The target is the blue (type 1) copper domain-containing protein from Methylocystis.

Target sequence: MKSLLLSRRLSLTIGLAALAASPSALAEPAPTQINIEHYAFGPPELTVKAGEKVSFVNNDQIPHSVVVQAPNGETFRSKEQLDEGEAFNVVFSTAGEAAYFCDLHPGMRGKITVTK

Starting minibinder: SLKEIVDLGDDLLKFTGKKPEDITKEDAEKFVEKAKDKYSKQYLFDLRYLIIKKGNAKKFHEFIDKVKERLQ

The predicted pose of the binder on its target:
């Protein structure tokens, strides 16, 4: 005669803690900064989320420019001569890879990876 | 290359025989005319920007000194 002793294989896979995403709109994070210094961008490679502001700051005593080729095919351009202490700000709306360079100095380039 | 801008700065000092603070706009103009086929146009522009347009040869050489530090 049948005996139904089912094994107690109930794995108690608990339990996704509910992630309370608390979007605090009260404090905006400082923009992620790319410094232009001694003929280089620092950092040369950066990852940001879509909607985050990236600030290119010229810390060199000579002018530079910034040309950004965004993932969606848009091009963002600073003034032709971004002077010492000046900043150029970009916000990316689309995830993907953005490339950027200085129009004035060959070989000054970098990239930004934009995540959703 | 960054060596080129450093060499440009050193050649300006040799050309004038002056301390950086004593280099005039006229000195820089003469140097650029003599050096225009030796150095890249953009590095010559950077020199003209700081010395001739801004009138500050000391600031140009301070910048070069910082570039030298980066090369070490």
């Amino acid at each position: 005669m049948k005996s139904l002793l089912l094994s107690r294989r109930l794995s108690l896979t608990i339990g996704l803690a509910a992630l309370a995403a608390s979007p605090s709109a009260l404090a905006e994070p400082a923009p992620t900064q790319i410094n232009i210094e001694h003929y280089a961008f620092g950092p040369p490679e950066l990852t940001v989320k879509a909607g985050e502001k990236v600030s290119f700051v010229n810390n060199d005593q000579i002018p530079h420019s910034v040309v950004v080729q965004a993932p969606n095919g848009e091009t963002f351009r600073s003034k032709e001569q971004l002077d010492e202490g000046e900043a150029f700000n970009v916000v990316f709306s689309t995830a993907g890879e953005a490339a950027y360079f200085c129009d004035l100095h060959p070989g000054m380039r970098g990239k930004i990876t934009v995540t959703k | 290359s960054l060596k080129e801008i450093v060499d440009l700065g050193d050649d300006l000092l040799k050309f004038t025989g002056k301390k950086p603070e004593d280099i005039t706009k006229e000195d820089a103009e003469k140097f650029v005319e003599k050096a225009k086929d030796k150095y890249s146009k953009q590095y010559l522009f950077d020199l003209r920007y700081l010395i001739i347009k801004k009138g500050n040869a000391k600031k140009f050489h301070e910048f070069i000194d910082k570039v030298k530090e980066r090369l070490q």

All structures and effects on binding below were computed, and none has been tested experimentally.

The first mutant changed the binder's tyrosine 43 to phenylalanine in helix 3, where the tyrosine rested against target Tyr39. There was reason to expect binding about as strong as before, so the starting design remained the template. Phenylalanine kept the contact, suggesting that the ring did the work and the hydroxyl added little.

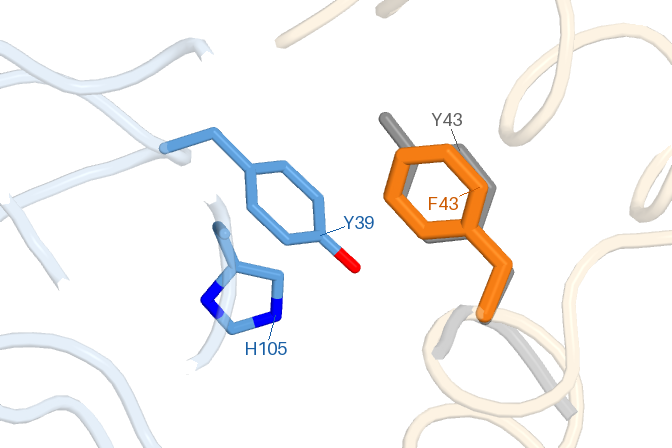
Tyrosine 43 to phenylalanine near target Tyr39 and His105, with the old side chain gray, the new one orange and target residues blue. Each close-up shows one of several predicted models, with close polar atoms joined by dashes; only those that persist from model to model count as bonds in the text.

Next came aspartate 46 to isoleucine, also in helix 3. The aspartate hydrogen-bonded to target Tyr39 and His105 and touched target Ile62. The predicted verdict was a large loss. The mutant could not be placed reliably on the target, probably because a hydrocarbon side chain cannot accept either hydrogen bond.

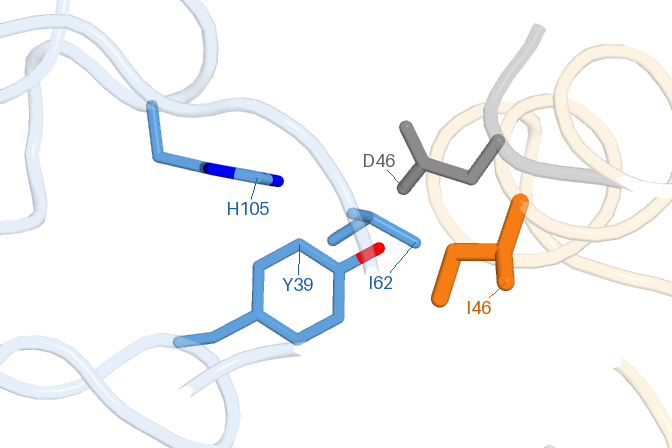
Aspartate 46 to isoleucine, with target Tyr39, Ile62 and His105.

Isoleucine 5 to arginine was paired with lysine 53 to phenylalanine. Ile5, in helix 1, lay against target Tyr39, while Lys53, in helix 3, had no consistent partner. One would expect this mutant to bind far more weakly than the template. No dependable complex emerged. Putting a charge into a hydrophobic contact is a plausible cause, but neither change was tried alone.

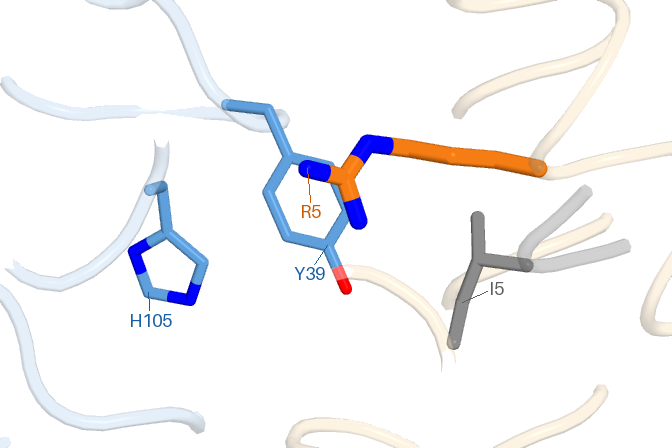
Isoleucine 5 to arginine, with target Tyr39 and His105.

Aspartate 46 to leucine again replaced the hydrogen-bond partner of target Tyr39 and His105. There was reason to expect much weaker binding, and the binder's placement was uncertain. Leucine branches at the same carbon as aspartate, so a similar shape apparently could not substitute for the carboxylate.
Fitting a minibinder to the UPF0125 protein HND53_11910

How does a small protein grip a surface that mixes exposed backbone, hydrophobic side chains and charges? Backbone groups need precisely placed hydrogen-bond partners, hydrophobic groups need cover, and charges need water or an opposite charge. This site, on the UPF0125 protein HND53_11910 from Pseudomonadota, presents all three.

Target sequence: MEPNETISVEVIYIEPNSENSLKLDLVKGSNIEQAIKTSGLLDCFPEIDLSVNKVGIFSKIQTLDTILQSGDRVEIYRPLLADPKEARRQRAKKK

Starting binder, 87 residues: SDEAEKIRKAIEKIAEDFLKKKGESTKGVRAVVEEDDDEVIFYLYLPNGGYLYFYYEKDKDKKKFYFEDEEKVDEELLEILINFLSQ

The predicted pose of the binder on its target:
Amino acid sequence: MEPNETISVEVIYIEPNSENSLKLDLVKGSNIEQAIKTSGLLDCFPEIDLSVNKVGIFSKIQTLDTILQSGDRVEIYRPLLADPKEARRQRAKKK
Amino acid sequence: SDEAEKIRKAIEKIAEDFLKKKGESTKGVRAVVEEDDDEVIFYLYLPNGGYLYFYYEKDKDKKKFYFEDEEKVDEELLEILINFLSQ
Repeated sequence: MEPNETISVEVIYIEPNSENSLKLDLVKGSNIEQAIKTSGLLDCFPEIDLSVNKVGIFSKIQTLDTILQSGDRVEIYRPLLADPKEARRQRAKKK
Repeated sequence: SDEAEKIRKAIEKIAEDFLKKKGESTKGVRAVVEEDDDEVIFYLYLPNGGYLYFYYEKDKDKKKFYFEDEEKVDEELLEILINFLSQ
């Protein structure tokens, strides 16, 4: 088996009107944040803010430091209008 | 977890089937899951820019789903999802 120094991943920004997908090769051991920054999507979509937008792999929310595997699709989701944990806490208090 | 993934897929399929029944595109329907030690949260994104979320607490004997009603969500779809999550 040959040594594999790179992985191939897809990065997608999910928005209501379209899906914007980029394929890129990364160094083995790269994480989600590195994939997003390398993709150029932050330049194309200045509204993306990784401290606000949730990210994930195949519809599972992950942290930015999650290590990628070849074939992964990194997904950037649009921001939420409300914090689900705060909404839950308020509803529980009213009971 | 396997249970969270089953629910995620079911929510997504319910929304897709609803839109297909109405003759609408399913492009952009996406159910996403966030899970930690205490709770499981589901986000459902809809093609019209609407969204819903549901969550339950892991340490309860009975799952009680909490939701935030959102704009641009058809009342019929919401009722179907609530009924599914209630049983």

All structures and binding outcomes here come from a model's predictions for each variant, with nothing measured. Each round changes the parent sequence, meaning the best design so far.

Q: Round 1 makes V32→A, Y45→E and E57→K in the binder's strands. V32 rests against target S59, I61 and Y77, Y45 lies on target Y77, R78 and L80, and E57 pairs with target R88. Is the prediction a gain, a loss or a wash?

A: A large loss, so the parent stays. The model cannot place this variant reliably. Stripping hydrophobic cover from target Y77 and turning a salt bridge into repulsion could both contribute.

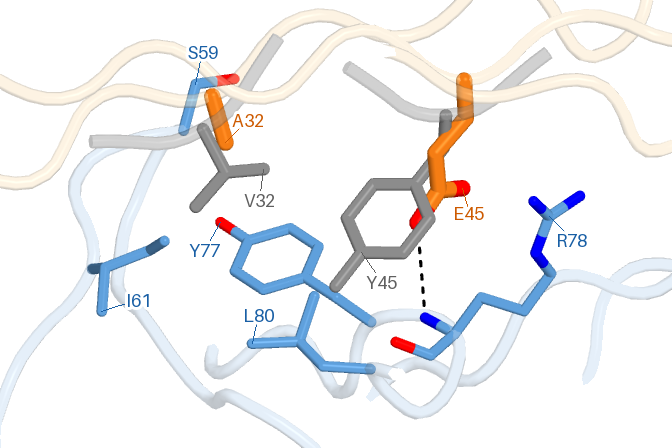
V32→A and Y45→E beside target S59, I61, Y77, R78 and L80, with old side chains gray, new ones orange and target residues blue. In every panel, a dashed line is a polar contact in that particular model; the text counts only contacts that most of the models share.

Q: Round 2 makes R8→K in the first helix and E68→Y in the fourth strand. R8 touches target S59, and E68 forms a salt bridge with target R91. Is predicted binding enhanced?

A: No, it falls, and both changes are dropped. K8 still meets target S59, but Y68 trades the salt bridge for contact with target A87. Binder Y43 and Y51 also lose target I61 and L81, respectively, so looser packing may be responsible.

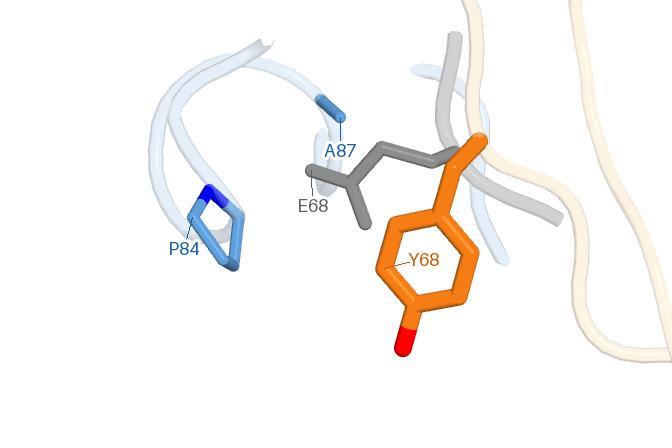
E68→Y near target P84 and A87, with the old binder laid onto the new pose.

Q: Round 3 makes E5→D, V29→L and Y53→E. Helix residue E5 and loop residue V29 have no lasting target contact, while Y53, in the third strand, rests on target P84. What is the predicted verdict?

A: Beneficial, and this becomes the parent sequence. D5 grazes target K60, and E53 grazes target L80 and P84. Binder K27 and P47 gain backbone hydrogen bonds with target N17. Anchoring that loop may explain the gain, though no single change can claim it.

★ ★ ★

Task objective:
Which lines of the listing contain the word "variant"? Copy each of them.

Response area:
All structures and binding outcomes here come from a model's predictions for each variant, with nothing measured. Each round changes the parent sequence, meaning the best design so far.
A: A large loss, so the parent stays. The model cannot place this variant reliably. Stripping hydrophobic cover from target Y77 and turning a salt bridge into repulsion could both contribute.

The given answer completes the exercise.